Your task —
Every record below is to be restated verbatim, though its images are not.

Stored items from a collection
++++++++++++++++++++

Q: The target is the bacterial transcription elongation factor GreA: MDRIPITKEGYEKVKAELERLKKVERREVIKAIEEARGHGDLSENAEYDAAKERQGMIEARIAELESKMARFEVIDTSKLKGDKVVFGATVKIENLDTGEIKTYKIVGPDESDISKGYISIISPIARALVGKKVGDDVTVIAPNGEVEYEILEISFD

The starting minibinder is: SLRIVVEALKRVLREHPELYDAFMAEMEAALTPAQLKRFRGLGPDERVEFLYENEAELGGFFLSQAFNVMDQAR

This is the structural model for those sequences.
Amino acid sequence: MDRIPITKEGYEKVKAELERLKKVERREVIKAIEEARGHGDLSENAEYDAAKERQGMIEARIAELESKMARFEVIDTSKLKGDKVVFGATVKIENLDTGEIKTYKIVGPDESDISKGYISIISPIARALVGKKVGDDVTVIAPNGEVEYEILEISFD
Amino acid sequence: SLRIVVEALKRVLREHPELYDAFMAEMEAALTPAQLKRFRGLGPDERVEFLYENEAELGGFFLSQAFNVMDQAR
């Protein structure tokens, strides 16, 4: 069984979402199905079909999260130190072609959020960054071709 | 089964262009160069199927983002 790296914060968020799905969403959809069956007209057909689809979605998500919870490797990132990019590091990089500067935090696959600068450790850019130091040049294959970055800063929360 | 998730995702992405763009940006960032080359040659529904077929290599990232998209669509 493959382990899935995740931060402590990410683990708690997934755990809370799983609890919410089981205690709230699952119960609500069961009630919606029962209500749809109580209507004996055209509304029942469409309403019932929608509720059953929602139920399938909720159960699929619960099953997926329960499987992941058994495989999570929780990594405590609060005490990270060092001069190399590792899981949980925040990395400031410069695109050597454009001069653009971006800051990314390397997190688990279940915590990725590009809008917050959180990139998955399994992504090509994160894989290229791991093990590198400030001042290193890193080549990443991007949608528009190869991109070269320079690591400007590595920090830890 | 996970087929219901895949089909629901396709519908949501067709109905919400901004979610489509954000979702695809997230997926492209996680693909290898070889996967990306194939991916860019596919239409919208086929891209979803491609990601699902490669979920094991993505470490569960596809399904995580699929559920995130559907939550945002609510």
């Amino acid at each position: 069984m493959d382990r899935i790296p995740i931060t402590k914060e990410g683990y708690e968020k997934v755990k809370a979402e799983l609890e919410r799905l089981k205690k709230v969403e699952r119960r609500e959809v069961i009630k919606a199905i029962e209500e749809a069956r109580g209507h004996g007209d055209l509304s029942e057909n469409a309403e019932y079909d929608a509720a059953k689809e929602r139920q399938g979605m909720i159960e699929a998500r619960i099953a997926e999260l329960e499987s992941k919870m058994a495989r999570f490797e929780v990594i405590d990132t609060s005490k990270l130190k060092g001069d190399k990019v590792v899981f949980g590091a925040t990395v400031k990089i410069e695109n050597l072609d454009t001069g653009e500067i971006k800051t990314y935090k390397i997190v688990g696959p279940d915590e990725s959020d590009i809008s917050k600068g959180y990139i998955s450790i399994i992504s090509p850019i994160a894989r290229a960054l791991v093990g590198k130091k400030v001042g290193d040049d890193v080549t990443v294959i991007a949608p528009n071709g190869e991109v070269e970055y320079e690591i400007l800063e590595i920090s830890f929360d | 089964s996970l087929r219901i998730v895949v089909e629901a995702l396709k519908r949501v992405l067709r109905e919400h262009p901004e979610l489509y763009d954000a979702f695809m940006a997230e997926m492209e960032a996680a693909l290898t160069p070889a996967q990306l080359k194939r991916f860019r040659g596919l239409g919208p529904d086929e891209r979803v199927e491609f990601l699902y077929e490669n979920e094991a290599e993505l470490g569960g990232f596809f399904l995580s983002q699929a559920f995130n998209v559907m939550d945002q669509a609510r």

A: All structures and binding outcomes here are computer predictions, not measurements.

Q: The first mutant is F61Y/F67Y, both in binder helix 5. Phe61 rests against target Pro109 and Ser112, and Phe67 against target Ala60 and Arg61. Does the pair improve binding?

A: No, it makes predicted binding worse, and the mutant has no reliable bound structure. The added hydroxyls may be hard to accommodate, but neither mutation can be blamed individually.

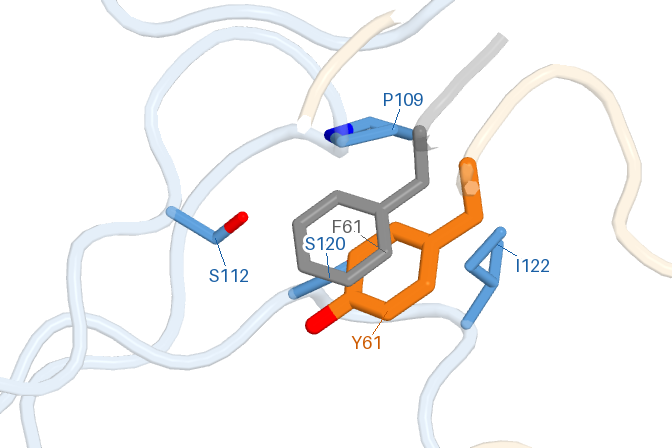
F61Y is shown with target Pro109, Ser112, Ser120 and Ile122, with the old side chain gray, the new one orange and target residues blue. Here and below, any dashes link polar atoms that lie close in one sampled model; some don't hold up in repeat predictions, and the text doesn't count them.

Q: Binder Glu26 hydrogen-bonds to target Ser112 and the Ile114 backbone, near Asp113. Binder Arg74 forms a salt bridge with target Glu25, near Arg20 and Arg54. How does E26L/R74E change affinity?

++++++++++++++++++++

Exercise response —
Q: The target is the bacterial transcription elongation factor GreA: MDRIPITKEGYEKVKAELERLKKVERREVIKAIEEARGHGDLSENAEYDAAKERQGMIEARIAELESKMARFEVIDTSKLKGDKVVFGATVKIENLDTGEIKTYKIVGPDESDISKGYISIISPIARALVGKKVGDDVTVIAPNGEVEYEILEISFD

The starting minibinder is: SLRIVVEALKRVLREHPELYDAFMAEMEAALTPAQLKRFRGLGPDERVEFLYENEAELGGFFLSQAFNVMDQAR

This is the structural model for those sequences.
Amino acid sequence: MDRIPITKEGYEKVKAELERLKKVERREVIKAIEEARGHGDLSENAEYDAAKERQGMIEARIAELESKMARFEVIDTSKLKGDKVVFGATVKIENLDTGEIKTYKIVGPDESDISKGYISIISPIARALVGKKVGDDVTVIAPNGEVEYEILEISFD
Amino acid sequence: SLRIVVEALKRVLREHPELYDAFMAEMEAALTPAQLKRFRGLGPDERVEFLYENEAELGGFFLSQAFNVMDQAR
């Protein structure tokens, strides 16, 4: 069984979402199905079909999260130190072609959020960054071709 | 089964262009160069199927983002 790296914060968020799905969403959809069956007209057909689809979605998500919870490797990132990019590091990089500067935090696959600068450790850019130091040049294959970055800063929360 | 998730995702992405763009940006960032080359040659529904077929290599990232998209669509 493959382990899935995740931060402590990410683990708690997934755990809370799983609890919410089981205690709230699952119960609500069961009630919606029962209500749809109580209507004996055209509304029942469409309403019932929608509720059953929602139920399938909720159960699929619960099953997926329960499987992941058994495989999570929780990594405590609060005490990270060092001069190399590792899981949980925040990395400031410069695109050597454009001069653009971006800051990314390397997190688990279940915590990725590009809008917050959180990139998955399994992504090509994160894989290229791991093990590198400030001042290193890193080549990443991007949608528009190869991109070269320079690591400007590595920090830890 | 996970087929219901895949089909629901396709519908949501067709109905919400901004979610489509954000979702695809997230997926492209996680693909290898070889996967990306194939991916860019596919239409919208086929891209979803491609990601699902490669979920094991993505470490569960596809399904995580699929559920995130559907939550945002609510």
């Amino acid at each position: 069984m493959d382990r899935i790296p995740i931060t402590k914060e990410g683990y708690e968020k997934v755990k809370a979402e799983l609890e919410r799905l089981k205690k709230v969403e699952r119960r609500e959809v069961i009630k919606a199905i029962e209500e749809a069956r109580g209507h004996g007209d055209l509304s029942e057909n469409a309403e019932y079909d929608a509720a059953k689809e929602r139920q399938g979605m909720i159960e699929a998500r619960i099953a997926e999260l329960e499987s992941k919870m058994a495989r999570f490797e929780v990594i405590d990132t609060s005490k990270l130190k060092g001069d190399k990019v590792v899981f949980g590091a925040t990395v400031k990089i410069e695109n050597l072609d454009t001069g653009e500067i971006k800051t990314y935090k390397i997190v688990g696959p279940d915590e990725s959020d590009i809008s917050k600068g959180y990139i998955s450790i399994i992504s090509p850019i994160a894989r290229a960054l791991v093990g590198k130091k400030v001042g290193d040049d890193v080549t990443v294959i991007a949608p528009n071709g190869e991109v070269e970055y320079e690591i400007l800063e590595i920090s830890f929360d | 089964s996970l087929r219901i998730v895949v089909e629901a995702l396709k519908r949501v992405l067709r109905e919400h262009p901004e979610l489509y763009d954000a979702f695809m940006a997230e997926m492209e960032a996680a693909l290898t160069p070889a996967q990306l080359k194939r991916f860019r040659g596919l239409g919208p529904d086929e891209r979803v199927e491609f990601l699902y077929e490669n979920e094991a290599e993505l470490g569960g990232f596809f399904l995580s983002q699929a559920f995130n998209v559907m939550d945002q669509a609510r």

A: All structures and binding outcomes here are computer predictions, not measurements.

Q: The first mutant is F61Y/F67Y, both in binder helix 5. Phe61 rests against target Pro109 and Ser112, and Phe67 against target Ala60 and Arg61. Does the pair improve binding?

A: No, it makes predicted binding worse, and the mutant has no reliable bound structure. The added hydroxyls may be hard to accommodate, but neither mutation can be blamed individually.

F61Y is shown with target Pro109, Ser112, Ser120 and Ile122, with the old side chain gray, the new one orange and target residues blue. Here and below, any dashes link polar atoms that lie close in one sampled model; some don't hold up in repeat predictions, and the text doesn't count them.

Q: Binder Glu26 hydrogen-bonds to target Ser112 and the Ile114 backbone, near Asp113. Binder Arg74 forms a salt bridge with target Glu25, near Arg20 and Arg54. How does E26L/R74E change affinity?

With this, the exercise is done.